Kalbinin ritmini hissettiğin ilk andan şu yana kadar beslediğin güven duygusunu bir anda yırtıp atabilir misin, yalan alevler içine?

Hainliğin kokusu tüm odayı sararken, doğru alınacak tek bir nefes için cam açmamak, aksine hatayı ciğerlerine kazımak kadar inatçı bir ruhun esiri şimdi beni karşısına almıştı. Uzuvlarına kapkara dumanlar her saniye biraz daha fazla işlerken, omuzuma yapışmış eli direnmeye hayli kararlıydı.
Diretmelerim ince bir çöp misali kırılırken, tüm ikna yeteneğim havaya karışmıştı.

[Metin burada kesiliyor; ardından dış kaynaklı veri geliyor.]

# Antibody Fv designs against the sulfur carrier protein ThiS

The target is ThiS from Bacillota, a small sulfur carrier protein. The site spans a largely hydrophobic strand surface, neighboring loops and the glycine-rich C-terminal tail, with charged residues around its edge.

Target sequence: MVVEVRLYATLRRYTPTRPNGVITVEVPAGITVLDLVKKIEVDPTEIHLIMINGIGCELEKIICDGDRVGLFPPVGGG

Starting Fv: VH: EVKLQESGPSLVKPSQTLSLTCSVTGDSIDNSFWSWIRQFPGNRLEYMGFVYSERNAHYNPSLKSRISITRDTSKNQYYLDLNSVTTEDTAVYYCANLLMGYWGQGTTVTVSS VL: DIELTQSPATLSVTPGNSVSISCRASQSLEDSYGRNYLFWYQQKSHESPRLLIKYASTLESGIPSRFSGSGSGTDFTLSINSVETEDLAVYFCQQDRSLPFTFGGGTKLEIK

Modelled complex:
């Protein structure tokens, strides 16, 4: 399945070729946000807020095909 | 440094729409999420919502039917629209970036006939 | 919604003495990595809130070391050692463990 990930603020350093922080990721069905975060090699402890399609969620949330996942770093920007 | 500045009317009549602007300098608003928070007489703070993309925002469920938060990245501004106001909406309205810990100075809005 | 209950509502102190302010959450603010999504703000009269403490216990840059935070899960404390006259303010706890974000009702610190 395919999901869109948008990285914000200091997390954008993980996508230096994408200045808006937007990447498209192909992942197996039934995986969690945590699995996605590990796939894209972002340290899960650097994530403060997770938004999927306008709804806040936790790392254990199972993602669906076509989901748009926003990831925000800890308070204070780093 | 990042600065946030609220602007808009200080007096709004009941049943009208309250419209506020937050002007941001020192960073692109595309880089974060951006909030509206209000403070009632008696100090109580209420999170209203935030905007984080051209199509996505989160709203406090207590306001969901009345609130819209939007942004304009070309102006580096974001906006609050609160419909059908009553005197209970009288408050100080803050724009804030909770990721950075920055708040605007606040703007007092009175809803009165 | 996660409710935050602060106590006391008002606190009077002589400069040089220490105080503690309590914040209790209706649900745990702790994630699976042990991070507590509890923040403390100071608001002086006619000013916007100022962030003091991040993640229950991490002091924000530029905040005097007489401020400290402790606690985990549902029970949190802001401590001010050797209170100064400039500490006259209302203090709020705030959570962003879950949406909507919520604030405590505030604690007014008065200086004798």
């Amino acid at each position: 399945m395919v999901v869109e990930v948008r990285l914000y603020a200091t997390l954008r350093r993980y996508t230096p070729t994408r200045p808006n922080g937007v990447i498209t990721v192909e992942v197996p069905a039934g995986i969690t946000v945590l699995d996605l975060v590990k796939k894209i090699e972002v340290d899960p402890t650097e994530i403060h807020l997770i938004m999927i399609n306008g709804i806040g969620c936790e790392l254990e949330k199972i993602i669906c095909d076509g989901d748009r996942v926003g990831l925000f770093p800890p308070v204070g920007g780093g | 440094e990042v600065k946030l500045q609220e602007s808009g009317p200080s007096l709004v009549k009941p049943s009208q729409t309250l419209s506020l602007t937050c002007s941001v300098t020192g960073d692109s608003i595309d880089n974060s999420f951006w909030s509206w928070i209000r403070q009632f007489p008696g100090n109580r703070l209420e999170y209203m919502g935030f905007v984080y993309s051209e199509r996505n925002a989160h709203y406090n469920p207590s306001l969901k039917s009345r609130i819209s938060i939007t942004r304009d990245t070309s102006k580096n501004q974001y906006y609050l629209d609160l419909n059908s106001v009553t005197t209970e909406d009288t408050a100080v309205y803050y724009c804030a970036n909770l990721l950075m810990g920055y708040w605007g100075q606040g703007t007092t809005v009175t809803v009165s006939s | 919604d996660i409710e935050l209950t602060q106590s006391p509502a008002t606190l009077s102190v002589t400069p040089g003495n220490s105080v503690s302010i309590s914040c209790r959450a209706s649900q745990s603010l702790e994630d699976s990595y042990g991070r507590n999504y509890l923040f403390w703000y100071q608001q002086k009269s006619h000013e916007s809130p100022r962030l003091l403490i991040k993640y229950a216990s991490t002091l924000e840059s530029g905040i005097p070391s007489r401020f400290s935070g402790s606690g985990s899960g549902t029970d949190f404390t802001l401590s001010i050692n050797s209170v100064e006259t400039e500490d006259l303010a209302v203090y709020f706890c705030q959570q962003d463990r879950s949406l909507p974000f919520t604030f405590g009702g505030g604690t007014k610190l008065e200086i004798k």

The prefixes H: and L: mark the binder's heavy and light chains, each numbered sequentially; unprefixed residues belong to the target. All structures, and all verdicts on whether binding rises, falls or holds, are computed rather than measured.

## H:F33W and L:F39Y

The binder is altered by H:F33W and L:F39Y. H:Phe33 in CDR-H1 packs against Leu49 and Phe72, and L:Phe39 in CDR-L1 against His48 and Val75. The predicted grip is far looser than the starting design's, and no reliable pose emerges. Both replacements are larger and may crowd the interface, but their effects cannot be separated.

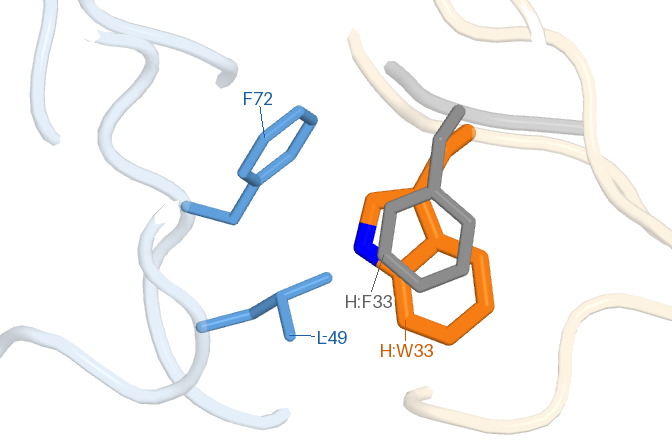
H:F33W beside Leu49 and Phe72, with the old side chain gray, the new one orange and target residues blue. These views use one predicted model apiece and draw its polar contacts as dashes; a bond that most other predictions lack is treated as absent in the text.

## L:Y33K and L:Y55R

Asıl sorum şu; hayatı boyunca iki gram güven avuçlamamış bir adam, nasıl olur da onu kendinden bir parça olarak görebildiğine inanırdı? Daha da önemlisi nasıl bu denli kolay savunurdu?

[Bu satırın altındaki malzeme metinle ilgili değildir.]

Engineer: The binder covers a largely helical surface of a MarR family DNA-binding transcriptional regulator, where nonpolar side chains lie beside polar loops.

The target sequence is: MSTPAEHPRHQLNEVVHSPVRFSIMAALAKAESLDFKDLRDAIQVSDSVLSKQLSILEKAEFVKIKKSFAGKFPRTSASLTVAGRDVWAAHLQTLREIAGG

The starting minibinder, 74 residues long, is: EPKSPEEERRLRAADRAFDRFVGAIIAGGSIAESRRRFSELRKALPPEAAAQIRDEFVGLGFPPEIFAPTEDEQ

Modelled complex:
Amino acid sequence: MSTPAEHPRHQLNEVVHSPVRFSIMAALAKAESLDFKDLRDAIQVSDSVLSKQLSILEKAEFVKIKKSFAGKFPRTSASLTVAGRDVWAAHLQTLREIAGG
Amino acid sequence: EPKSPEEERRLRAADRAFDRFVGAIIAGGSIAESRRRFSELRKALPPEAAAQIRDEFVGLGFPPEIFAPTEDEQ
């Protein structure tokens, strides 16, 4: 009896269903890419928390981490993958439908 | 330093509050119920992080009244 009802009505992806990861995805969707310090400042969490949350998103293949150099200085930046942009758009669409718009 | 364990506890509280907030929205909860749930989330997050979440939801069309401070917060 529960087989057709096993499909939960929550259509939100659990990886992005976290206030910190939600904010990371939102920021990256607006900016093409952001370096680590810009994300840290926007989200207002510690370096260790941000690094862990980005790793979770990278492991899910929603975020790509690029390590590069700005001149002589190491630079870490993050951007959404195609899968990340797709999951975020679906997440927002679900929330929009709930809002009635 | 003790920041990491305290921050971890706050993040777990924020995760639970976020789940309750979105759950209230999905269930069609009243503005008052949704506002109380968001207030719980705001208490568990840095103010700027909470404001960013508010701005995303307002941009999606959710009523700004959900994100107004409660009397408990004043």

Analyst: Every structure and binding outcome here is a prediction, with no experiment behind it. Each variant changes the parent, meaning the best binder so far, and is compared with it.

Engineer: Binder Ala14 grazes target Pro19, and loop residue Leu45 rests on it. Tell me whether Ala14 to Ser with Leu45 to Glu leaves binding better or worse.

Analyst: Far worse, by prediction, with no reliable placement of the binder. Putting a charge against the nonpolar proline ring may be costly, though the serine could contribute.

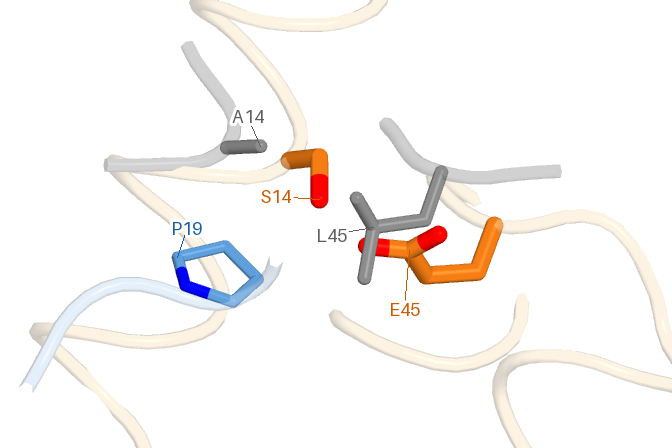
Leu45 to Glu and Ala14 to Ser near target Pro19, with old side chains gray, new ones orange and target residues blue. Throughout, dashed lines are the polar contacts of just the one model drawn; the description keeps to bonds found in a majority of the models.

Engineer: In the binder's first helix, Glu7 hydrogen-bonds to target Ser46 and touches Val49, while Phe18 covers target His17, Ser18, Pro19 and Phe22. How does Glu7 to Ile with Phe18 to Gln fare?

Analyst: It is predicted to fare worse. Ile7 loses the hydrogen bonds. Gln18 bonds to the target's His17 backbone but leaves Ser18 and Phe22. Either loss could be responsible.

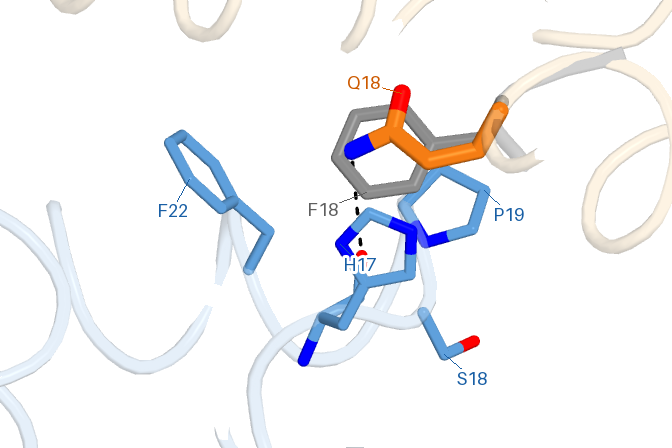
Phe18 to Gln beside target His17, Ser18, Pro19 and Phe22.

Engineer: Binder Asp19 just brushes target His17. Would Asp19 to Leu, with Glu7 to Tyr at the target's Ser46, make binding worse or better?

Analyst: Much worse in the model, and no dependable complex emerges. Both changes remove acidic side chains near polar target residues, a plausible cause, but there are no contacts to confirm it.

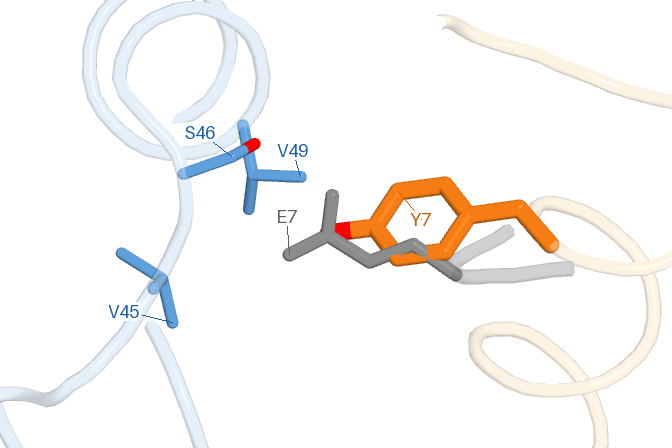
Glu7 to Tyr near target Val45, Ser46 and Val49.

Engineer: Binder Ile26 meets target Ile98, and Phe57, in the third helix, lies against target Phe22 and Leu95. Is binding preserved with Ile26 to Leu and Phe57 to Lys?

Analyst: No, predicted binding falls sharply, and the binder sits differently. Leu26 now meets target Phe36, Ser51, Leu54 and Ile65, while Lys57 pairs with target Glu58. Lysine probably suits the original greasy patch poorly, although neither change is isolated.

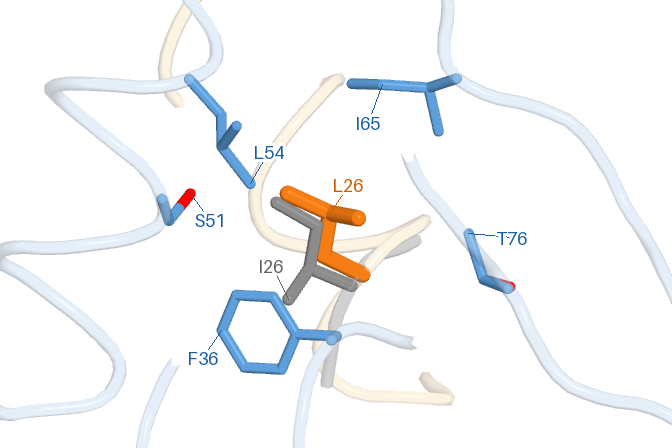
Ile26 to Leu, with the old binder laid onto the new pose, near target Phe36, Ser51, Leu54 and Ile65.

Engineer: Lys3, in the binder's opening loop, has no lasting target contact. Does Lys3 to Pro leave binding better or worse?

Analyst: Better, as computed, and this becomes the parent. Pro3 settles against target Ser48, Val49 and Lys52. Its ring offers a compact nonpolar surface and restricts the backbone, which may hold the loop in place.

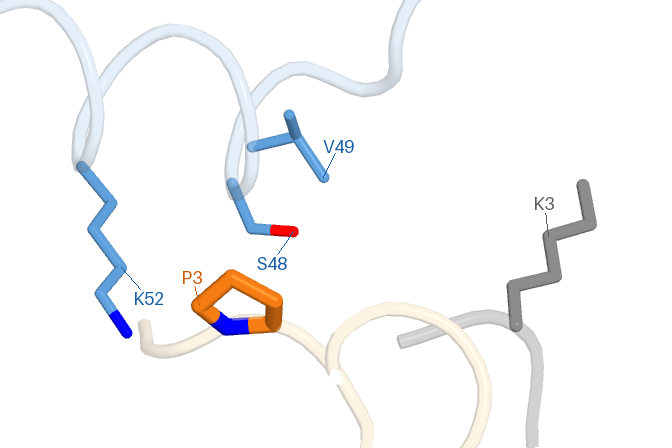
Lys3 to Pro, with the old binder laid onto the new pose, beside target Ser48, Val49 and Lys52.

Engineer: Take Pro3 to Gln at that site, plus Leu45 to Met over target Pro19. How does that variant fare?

Eve geleli henüz yarım saat olmuştu ama bir hınçla soluğu Can'ın yanında alan Anıl henüz yanımıza uğrayabilmiş değildi. Onun içeride olduğu süre boyunca aniden yaşanan tartışmamızı düşünüp durdum.

Yumruklarıyla açmaya çalıştığı kapının bir yüzü daima Yağız'a dönükken o kapının tek anahtarı olmak zorluyordu.

En sonunda dayanamayıp kalktım yerimden gözler bana çevrilirken. Konuşmalar benim ayaklanmam ile son bulurken, onlara fazla takılmayarak hızlı adımlarla çıktığım odanın ardından Can'ın bulunduğu yere yöneldim.

Kapıda Ertuğrul, Engin ya da diğer ismini bilmediğim herhangi birini görmeyince hızımı düşürdüm. Kapının ardından gelen bağrışmaları duyduğumda neden orada olmadıklarını anladım.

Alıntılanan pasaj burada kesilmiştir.